Londres évoque une amnistie pour plus d’un demi-million de clandestins
Le ministère de l’Intérieur britannique a évoqué pour la première fois l’éventualité d’une amnistie pour plus d’un demi-million d’immigrants clandestins et de demandeurs d’asile déboutés dont quelque 9 000 Algériens séjournant en Grande-Bretagne.
Le nouveau secrétaire d’Etat britannique chargé de l’immigration, Liam Byrne, a soumis cette option à la commission des affaires internes à la chambre basse du Parlement. Elle se base, a-t-il expliqué, sur une étude effectuée par son département qui a conclu que l’option de renvoi des immigrants illégaux prendrait au moins une vingtaine d’années, même si leurs pays respectifs acceptent de les accueillir.

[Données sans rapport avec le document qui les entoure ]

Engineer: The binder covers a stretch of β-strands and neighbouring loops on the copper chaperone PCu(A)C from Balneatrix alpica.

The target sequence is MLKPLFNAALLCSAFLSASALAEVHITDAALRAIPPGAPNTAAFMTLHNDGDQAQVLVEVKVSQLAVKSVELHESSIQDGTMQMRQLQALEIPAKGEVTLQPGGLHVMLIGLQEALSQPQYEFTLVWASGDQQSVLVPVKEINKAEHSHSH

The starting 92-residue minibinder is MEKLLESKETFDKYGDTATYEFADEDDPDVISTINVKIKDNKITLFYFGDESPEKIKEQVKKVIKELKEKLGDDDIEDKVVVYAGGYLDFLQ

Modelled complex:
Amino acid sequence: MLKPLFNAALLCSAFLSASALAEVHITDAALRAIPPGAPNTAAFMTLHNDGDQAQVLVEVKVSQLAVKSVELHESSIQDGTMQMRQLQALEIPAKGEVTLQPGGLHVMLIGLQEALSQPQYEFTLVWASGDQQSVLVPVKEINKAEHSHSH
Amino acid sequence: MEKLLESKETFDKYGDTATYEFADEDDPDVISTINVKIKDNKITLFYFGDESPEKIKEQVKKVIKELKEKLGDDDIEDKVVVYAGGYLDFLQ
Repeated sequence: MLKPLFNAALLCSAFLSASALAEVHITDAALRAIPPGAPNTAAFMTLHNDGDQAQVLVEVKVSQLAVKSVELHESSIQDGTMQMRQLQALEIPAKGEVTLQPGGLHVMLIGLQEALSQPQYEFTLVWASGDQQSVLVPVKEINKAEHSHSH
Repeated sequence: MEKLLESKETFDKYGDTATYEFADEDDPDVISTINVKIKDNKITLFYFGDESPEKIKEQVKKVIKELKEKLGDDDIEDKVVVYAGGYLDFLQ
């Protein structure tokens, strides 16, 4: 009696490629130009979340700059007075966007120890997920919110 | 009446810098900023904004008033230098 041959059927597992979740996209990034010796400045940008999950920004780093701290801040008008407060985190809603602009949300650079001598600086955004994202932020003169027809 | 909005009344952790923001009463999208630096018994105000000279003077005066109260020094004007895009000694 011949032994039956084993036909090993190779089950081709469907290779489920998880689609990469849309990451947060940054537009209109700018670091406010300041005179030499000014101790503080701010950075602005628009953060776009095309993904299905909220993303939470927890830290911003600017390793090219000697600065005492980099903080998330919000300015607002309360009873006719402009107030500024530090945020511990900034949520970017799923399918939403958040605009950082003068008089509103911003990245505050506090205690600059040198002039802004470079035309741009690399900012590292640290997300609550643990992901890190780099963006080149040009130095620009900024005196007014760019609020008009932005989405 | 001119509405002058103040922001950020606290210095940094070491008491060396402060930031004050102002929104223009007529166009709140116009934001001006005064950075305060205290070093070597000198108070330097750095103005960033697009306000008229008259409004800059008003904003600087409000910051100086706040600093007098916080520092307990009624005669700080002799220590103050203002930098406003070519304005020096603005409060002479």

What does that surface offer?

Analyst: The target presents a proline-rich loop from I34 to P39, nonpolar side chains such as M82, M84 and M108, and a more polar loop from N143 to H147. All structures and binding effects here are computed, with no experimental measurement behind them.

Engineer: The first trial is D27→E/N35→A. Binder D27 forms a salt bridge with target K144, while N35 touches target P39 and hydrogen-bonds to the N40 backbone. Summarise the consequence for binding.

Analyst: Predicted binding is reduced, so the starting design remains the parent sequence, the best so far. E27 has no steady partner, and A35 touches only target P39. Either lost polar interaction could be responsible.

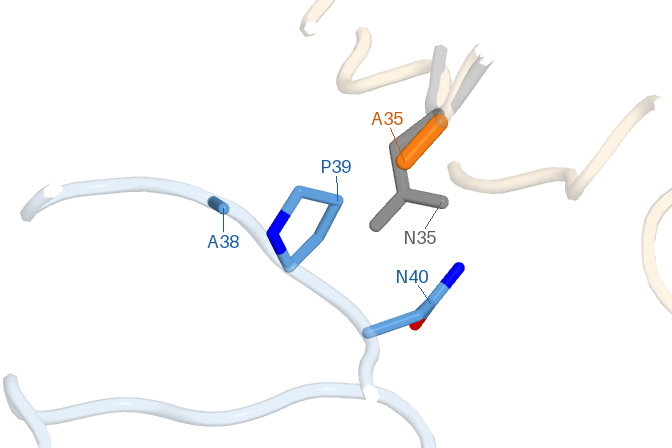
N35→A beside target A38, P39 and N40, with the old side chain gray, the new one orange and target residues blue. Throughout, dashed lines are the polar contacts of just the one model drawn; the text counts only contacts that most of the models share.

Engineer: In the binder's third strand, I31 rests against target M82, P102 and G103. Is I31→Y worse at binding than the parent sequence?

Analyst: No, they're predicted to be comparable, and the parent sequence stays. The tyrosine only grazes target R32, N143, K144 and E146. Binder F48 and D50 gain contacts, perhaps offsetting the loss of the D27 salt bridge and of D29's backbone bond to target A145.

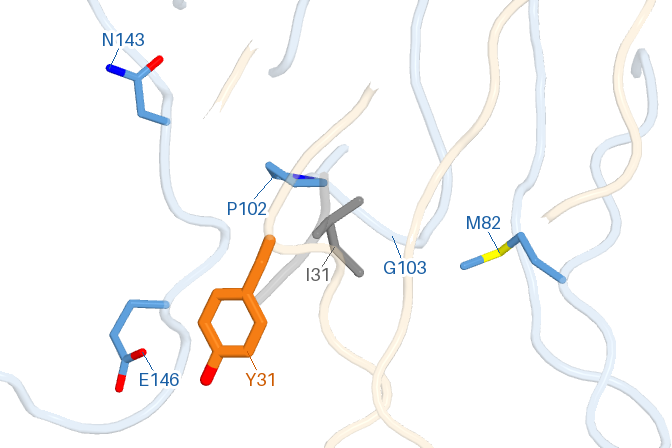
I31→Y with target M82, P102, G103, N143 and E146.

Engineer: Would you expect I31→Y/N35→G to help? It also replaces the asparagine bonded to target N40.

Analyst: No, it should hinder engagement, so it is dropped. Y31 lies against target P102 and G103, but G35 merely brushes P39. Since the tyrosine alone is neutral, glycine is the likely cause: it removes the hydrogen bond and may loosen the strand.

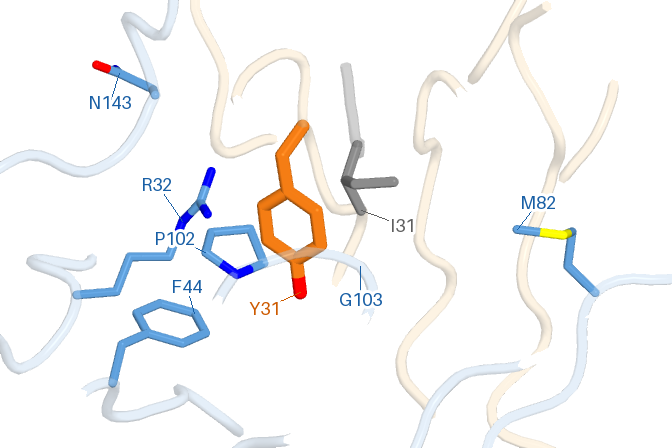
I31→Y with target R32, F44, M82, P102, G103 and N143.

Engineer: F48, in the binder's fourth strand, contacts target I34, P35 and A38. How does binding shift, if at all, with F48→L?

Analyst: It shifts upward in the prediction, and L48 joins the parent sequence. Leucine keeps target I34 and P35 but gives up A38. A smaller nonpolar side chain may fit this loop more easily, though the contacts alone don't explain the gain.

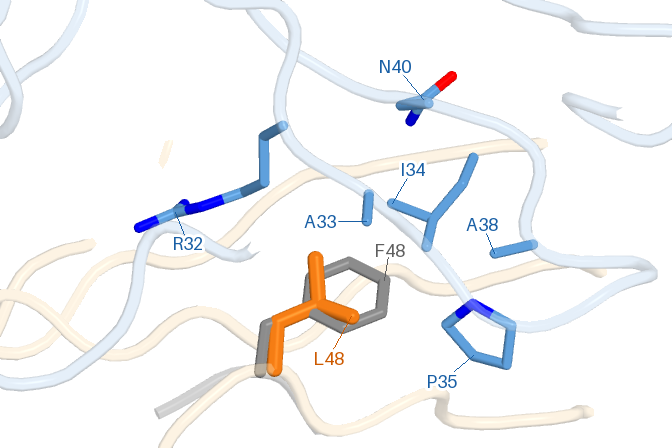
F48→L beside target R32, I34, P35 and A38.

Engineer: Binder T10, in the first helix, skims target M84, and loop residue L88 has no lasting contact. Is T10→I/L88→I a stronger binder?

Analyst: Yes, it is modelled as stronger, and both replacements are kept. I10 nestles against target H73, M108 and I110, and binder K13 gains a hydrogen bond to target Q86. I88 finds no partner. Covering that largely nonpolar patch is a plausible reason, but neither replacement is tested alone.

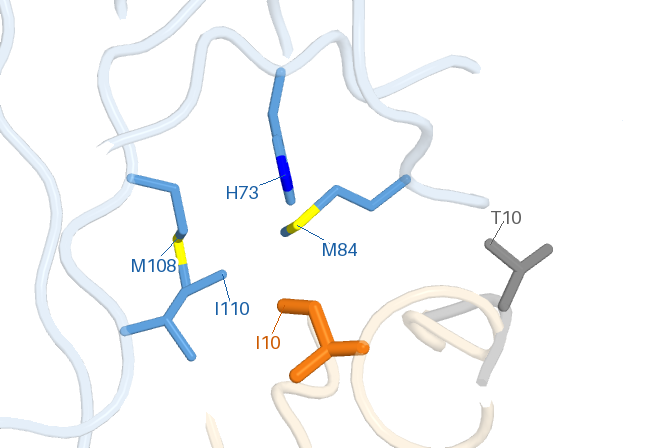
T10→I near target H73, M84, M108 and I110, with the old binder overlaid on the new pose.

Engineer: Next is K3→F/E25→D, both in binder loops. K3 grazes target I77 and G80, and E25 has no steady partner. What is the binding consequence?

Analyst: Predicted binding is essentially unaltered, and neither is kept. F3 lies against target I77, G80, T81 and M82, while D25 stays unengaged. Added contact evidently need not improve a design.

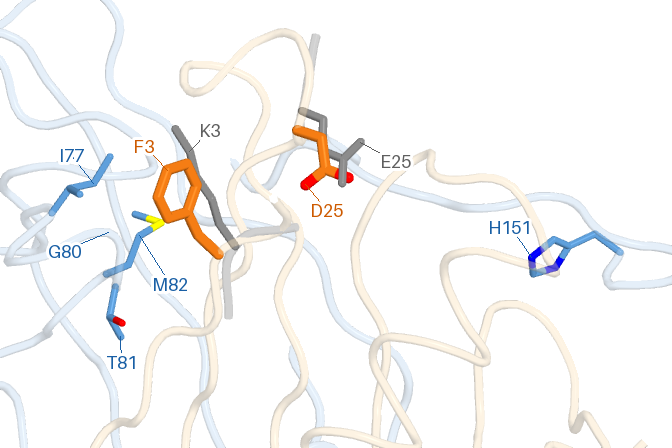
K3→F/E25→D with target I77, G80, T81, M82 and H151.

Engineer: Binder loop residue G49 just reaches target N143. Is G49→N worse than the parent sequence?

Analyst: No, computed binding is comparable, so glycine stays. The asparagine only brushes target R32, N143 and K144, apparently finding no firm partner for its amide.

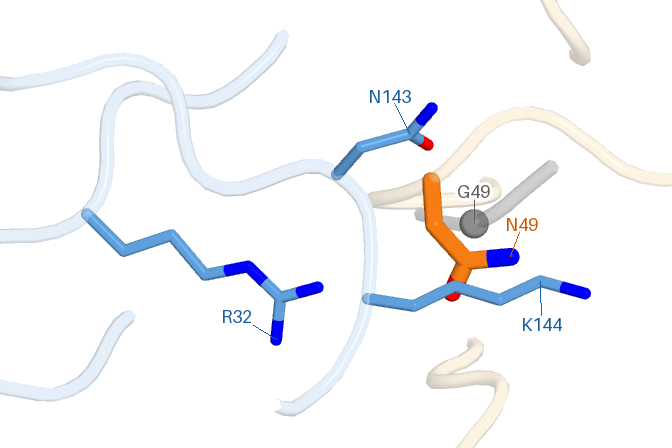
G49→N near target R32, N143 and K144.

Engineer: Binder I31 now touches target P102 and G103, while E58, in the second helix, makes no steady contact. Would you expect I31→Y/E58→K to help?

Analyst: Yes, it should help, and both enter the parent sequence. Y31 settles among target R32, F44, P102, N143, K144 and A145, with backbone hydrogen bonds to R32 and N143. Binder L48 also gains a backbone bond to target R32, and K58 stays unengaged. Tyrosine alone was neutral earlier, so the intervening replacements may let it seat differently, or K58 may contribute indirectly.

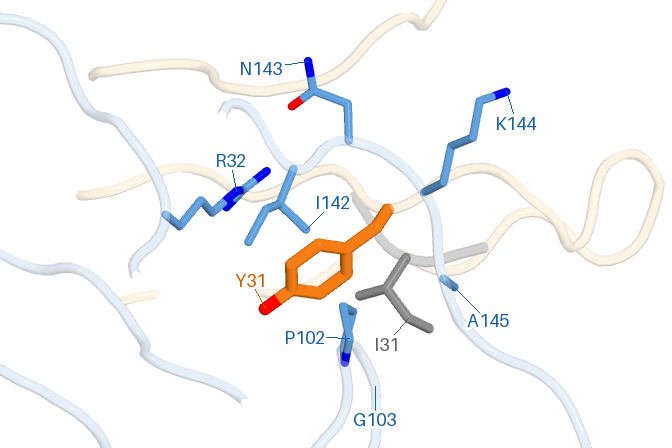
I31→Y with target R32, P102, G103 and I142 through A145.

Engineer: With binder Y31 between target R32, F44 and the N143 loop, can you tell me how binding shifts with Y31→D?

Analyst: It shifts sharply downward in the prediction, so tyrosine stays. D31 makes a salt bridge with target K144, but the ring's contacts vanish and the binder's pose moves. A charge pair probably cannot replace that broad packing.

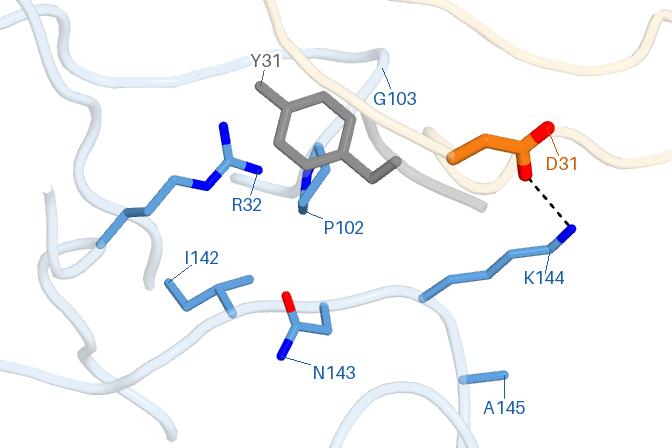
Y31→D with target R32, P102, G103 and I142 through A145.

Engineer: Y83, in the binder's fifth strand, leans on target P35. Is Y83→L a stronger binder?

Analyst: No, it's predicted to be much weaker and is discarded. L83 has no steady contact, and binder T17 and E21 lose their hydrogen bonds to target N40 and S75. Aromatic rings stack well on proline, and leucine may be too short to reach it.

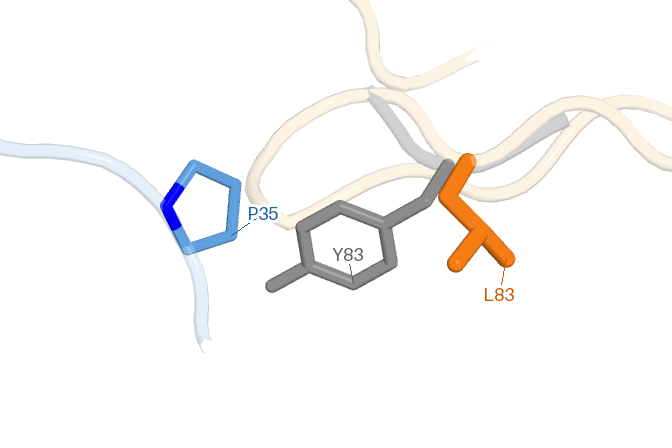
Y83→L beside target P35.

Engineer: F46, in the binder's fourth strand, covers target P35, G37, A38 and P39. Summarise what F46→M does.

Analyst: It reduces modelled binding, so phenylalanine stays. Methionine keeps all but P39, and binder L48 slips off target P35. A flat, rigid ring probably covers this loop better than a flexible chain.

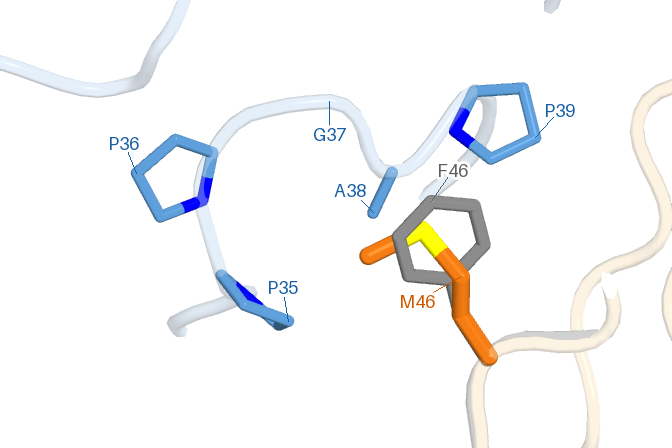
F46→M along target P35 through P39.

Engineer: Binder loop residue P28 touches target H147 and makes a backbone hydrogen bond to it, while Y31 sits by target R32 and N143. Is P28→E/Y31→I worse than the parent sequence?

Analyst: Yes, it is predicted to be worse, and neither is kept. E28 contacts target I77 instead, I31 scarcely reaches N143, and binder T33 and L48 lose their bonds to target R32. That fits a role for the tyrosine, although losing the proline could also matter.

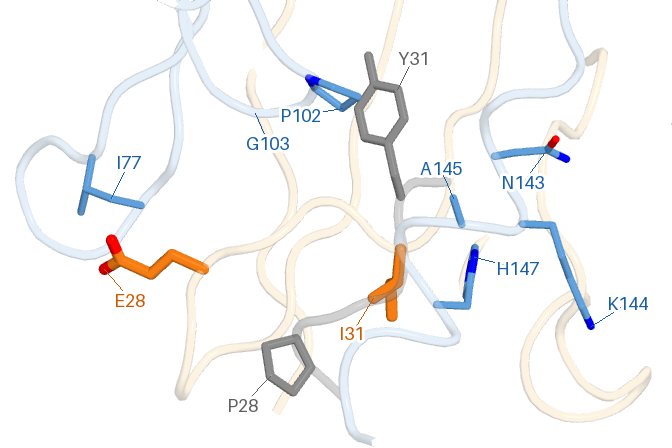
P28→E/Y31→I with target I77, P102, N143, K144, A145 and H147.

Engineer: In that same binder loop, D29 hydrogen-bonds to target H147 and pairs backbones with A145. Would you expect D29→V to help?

L’opération toucherait quelque 570 000 immigrants économiques et des demandeurs d’asile déboutés. Le processus est retenu suite aux fortes pressions exercées par les associations, les syndicats et les leaders religieux qui ont appelé à la régularisation de cette masse d’expatriés.
Le précédent gouvernement dirigé par les conservateurs avait accepté de recourir à des arrangements pour les immigrants clandestins dont les demandes de régularisation sont en souffrance depuis plusieurs années, mais sans pour autant suggérer une amnistie.
Toutefois, M. Byrne, qui occupe son poste depuis moins de deux semaines à la faveur du dernier remaniement au sein du cabinet de Tony Blair, a précisé qu’il était trop tôt pour savoir s’il allait envisager une régularisation, ajoutant qu’il avait confié à une équipe d’experts au sein de son département le soin de se pencher sur la question sans exclure l’idée d’une amnistie.
« J’ai besoin de comprendre avec tous les détails nécessaires quelles sont les franges d’individus qui n’ont pas été encore régularisées. C’est ainsi que j’ai chargé des experts de le faire », a-t-il dit devant les membres du Parlement qui l’interrogeaient sur cette éventuelle mesure.
Selon un haut responsable du ministère de l’Intérieur cité hier par des journaux britanniques, le nombre exact des immigrants clandestins n’est pas officiellement connu. Ils seraient entre 310 000 et 570 000 selon des instituts spécialisés, et près de million selon des chiffres avancés par des associations de défense des droits des immigrants.
Si la mesure d’amnistie était retenue, elle pourrait profiter à plus de 9 000 Algériens, en majorité des demandeurs d’asile humanitaire, qui sont en situation irrégulière. Ce chiffre avait été établi par le ministère de l’Intérieur britannique sur la base du fichier des demandes d’asile d’Algériens qui sont en étude ou ont été rejetées par les services d’immigration ces dernières années.
Mais le ministère estime que ce chiffre pourrait être en deçà de la réalité, compte tenu du fait que beaucoup d’Algériens vivent clandestinement sur le sol britannique sans jamais avoir introduit la moindre demande de régularisation de leur situation.
Selon les statistiques officielles, quelque 10 000 Algériens sont entrés en Grande-Bretagne durant les dix dernières années, alors que la communauté algérienne dans ce pays compterait quelque 40 000 personnes. Par ailleurs, l’éventualité de régularisation à grande échelle n’est pas du goût de quelques hommes politiques britanniques, car elle risque de contrarier les autres Etats membres de l’Union européenne.
« Une fois régularisés, ces immigrants pourraient ensuite se déplacer librement dans les 25 pays de l’Union et éventuellement s’y installer », ont estimé des députés conservateurs. D’autres considèrent que la nouvelle politique mise en place depuis peu par le gouvernement Blair pourrait donner lieu à des régularisations, notamment de la main-d’œuvre qualifiée.
Soutenu par le patronat, M. Blair plaide pour une économie ouverte sur l’extérieur, pour laquelle l’apport de main-d’œuvre reste une denrée vitale mais soumise à une sélection. Autrement dit, plus un immigré possède de qualifications, plus son dossier a de chance de recevoir un avis favorable.
Pour les emplois non qualifiés dont ont besoin les secteurs de la construction ou de la restauration, des quotas révisables seront institués en fonction de la conjoncture. Cette option est également défendue par le ministre de l’Intérieur, David Blunkett, partisan de la « britannité » (britishness), une immigration basée sur les besoins du pays.